EXERCISE DIRECTIONS
Look at every line below and count those containing "from". Answer with the number only.

***** MATERIAL PROVIDED

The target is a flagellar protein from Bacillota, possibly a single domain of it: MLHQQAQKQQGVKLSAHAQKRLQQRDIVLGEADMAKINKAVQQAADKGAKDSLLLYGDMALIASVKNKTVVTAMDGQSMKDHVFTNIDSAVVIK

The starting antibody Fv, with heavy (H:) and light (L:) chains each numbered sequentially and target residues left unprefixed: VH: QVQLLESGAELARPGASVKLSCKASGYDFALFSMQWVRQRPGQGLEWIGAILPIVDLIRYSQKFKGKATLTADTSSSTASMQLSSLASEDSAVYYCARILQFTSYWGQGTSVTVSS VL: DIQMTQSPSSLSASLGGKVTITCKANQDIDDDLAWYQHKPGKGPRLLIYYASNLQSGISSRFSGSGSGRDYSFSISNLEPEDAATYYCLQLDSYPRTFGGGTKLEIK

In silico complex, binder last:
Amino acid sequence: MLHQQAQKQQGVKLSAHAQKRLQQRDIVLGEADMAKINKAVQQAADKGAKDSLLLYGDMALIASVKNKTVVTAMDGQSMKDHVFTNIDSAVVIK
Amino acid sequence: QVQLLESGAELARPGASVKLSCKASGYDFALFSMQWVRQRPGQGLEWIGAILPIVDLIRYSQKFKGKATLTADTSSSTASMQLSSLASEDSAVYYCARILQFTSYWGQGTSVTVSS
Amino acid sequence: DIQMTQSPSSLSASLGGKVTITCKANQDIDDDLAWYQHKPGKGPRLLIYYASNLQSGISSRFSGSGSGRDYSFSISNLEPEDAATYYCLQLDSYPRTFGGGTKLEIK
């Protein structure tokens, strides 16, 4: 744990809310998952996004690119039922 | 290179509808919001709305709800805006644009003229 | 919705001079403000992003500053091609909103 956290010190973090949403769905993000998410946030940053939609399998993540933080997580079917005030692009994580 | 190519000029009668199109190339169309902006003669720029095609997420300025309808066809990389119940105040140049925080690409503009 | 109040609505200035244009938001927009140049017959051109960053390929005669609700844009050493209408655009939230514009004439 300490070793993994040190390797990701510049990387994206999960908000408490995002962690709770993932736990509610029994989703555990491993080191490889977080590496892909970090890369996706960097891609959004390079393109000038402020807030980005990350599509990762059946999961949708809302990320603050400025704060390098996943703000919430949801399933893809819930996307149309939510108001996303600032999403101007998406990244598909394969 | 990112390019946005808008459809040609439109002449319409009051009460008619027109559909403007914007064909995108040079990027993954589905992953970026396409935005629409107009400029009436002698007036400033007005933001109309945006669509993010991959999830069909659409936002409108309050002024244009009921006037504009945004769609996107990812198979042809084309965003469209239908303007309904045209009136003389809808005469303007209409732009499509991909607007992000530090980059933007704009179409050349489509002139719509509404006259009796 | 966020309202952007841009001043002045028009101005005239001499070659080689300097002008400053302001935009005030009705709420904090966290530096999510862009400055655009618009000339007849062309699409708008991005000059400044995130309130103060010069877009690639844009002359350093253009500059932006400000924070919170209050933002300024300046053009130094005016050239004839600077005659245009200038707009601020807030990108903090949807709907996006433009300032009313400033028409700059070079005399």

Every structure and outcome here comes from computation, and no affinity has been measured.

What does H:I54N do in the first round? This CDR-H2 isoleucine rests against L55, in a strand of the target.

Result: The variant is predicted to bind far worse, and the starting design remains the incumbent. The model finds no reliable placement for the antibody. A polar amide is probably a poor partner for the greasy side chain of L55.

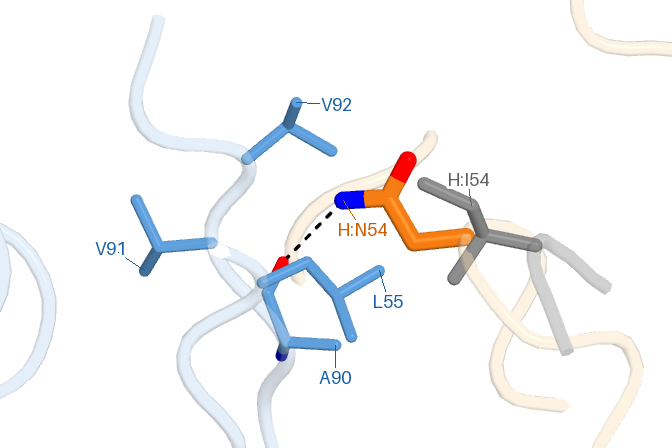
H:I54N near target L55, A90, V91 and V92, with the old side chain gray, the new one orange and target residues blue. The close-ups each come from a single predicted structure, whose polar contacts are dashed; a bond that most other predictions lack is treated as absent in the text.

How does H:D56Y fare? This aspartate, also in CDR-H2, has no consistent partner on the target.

**********

RESULT OF THE TASK
3